The Interview: Bookbag Talks To Lauren Oliver
|The Interview: Bookbag Talks To Lauren Oliver|
|Summary: Robert thought that Requiem by Lauren Oliver was an absolutely stunning read and the best in the Delirium trilogy. As you can imagine they had a lot to chat about when Lauren popped into Bookbag Towers.|
|Date: 16 March 2013|
|Interviewer: Robert James|
Robert thought that Requiem by Lauren Oliver was an absolutely stunning read and the best in the Delirium trilogy. As you can imagine they had a lot to chat about when Lauren popped into Bookbag Towers.
- Bookbag: When you close your eyes and imagine your readers, who do you see?
Lauren Oliver: An adorably enthusiastic teen girl...and her mom. :)
- BB: Readers of my reviews will know that ever since Delirium, Lena has been one of my favourite lead characters. Which lead characters in other authors' books are your own favourites?
LO: I love Elizabeth Bennet in Pride & Prejudice; I'm still resentful of the fact that my sister is named after her. I love Matilda in Matilda, Hermione Granger in the Harry Potter series, and Lyra in the His Dark Materials Trilogy. And plenty, plenty more.
- BB: As well as the Delirium trilogy and your debut Before I Fall, you've written two acclaimed books for younger readers, Liesl & Po and The Spindlers. Do you approach writing for younger readers differently than writing for teens, and if so, how?
LO: Not really. Much of writing is unconscious, intuitive, and fluid. When a young narrator starts speaking to me, I try and listen, as I do when an older narrator begins to speak.
- BB: As well as writing, you're a co-founder of Paper Lantern Lit, a literary development company. How much day-to-day involvement do you have with Paper Lantern, and what's the best thing about working with authors who write for Paper Lantern?

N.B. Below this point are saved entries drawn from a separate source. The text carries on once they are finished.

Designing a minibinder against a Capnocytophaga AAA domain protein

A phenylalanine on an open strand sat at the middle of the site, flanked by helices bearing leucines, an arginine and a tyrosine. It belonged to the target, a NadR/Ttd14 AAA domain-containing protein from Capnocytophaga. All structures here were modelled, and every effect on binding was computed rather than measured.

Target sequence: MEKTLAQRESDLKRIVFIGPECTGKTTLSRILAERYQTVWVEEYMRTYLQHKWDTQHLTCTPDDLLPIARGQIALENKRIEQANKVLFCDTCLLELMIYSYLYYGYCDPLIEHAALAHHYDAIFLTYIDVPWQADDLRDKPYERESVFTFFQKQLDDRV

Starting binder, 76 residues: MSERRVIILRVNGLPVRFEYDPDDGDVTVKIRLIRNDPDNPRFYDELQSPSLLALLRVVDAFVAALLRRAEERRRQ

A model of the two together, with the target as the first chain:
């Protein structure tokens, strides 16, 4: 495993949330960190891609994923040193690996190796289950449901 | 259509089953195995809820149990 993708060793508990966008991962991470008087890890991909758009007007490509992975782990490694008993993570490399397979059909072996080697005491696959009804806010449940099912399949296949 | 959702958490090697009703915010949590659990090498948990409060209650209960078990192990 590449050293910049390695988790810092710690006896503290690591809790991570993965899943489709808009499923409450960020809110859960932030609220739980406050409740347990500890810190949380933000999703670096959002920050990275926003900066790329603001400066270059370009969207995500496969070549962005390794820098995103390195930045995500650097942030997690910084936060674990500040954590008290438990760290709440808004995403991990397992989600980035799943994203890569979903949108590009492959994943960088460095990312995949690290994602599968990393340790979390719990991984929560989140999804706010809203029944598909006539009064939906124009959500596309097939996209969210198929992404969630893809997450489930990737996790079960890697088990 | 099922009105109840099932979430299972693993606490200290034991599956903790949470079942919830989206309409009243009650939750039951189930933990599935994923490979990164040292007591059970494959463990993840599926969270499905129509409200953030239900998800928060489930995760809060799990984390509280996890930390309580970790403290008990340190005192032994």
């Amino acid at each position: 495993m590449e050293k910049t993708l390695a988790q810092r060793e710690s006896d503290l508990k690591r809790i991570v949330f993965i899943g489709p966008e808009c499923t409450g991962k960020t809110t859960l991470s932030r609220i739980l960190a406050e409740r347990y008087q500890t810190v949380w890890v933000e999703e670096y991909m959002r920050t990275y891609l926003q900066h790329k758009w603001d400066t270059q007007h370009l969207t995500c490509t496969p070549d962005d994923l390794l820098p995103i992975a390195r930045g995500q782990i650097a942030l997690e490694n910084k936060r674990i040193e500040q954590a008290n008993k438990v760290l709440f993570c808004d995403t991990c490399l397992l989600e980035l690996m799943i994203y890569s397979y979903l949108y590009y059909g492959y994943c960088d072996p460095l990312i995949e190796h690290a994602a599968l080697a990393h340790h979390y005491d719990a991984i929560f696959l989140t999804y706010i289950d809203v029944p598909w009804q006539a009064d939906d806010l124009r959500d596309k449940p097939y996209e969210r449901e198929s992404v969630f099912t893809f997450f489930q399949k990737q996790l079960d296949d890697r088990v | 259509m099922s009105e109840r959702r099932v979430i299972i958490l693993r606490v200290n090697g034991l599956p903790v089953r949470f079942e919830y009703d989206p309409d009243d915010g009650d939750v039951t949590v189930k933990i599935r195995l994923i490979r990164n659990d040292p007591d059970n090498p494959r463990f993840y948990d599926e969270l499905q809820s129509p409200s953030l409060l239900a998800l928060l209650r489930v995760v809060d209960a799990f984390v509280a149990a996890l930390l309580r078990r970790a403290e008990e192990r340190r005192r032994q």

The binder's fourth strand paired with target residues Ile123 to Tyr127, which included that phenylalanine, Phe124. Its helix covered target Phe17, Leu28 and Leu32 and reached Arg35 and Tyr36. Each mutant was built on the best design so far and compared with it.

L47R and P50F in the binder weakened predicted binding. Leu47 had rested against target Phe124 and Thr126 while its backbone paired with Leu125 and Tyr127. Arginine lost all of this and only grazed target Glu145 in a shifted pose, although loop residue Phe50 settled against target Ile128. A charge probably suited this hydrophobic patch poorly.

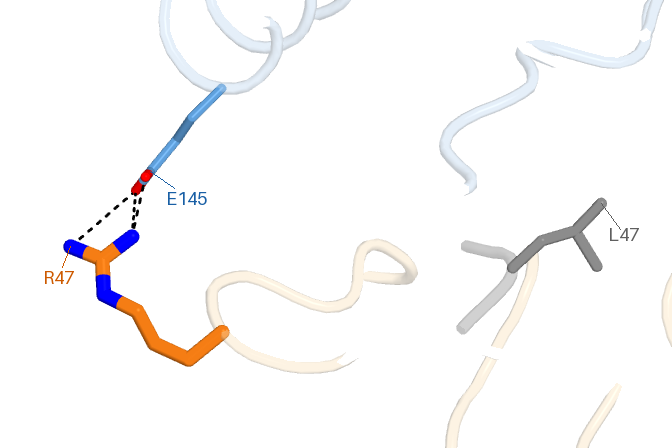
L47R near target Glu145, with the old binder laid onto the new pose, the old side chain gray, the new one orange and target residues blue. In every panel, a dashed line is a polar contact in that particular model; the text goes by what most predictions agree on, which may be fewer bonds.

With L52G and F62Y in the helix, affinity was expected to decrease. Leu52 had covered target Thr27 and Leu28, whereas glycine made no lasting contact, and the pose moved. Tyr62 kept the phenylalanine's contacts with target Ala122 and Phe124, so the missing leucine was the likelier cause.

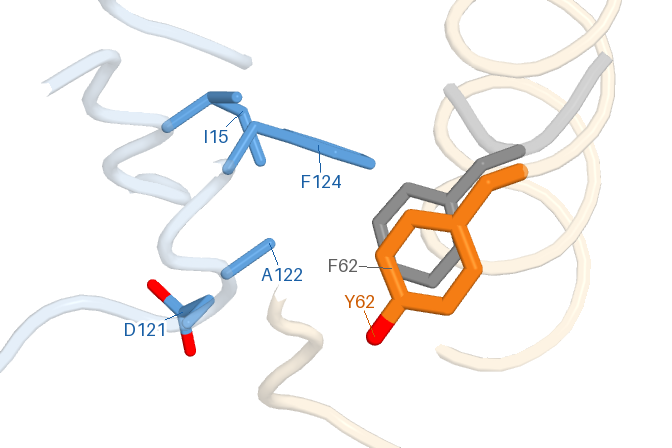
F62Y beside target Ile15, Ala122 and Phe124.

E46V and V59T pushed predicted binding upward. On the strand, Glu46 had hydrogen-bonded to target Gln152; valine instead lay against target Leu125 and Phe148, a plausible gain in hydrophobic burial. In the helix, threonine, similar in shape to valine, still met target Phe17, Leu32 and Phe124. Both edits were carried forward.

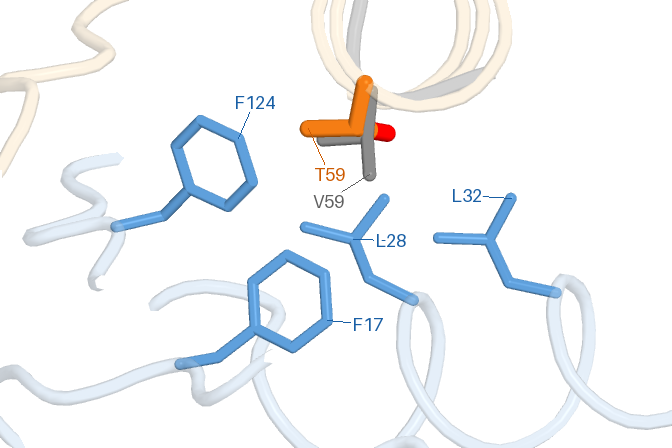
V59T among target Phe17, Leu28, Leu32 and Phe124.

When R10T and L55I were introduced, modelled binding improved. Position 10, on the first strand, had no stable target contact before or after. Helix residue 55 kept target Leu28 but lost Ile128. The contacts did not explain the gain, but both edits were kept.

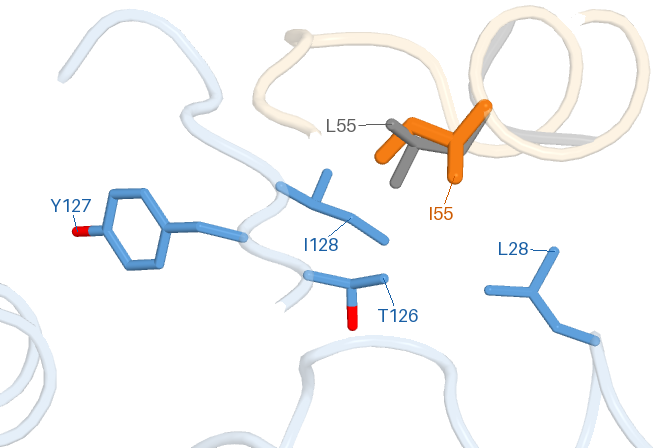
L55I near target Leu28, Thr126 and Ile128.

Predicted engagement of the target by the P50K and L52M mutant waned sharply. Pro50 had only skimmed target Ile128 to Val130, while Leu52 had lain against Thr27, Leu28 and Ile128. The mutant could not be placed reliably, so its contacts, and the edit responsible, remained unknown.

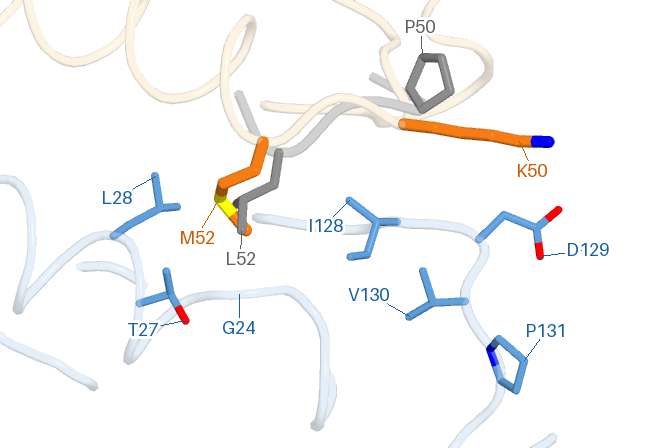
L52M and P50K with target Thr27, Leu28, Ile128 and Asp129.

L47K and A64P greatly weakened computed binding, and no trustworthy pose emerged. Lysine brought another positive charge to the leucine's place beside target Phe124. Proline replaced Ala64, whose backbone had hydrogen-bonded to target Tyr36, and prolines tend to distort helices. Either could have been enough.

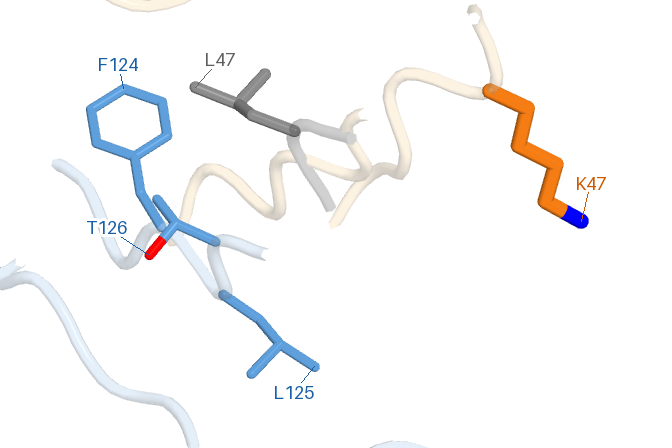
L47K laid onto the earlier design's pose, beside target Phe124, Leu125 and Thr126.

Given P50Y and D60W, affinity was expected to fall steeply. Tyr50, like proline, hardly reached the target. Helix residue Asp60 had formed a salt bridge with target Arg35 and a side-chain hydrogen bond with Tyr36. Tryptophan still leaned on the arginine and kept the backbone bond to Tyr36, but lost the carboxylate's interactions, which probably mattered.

LO: I'm definitely involved day-to-day; editing and developing stories for Paper Lantern Lit takes up sixty percent of my daily work time at least. And the best part of working with the authors is watching their skill sets grow over time. It's extremely gratifying.
- BB: If you could host a literary dinner party, which six authors or characters would you invite?
LO: That's so hard! I'll pick authors, living and dead: Agatha Christie, Ian McEwan, JK Rowling, Henry James, F. Scott Fitzgerald, and Dr. Seuss.
- BB: I thought the ending to the trilogy was absolutely amazing, but it seems to have split reviewers somewhat so far - many loving it like I did, with others being not so keen. Did you always plan on ending it like that, or did you ever consider tying up more loose ends?
LO: I always intended for the book to end exactly as it did. I don't really think that there are very many loose ends. The Delirium trilogy is simply a window into a world; I like the idea that the world exists beyond what is written on the page.
- BB: A pilot for the Delirium TV series has been announced - I can't wait! How excited are you, and how involved have you been in creating it?
LO: I am extremely excited. I wasn't responsible for the script, and of course generating enough material for a TV series from a 3-book trilogy necessitates a lot of changes. But I'm in touch with the producers, the writer, and even the actors. I'm thrilled.
- BB: You've written several novellas set in the world of Delirium, letting us see other characters as well as Lena and Hana. Can we expect to see some non-Delirium related novellas from you in the future?
LO: It's possible! I loved writing the short story spin-offs; it was such a fun way to explore ancillary characters.
- BB: What are you reading at the moment?
LO: Doll Bones, by Holly Black; the Madman's Daughter, by Megan Shepherd; and Half a Life, by Darin Strauss.
- BB: What's next for Lauren Oliver?
LO: Next up, I have a standalone YA called Panic. It's a realistic book about a very small town and a very dangerous game that is played there every summer.
- BB: Thanks for chatting to us, Lauren!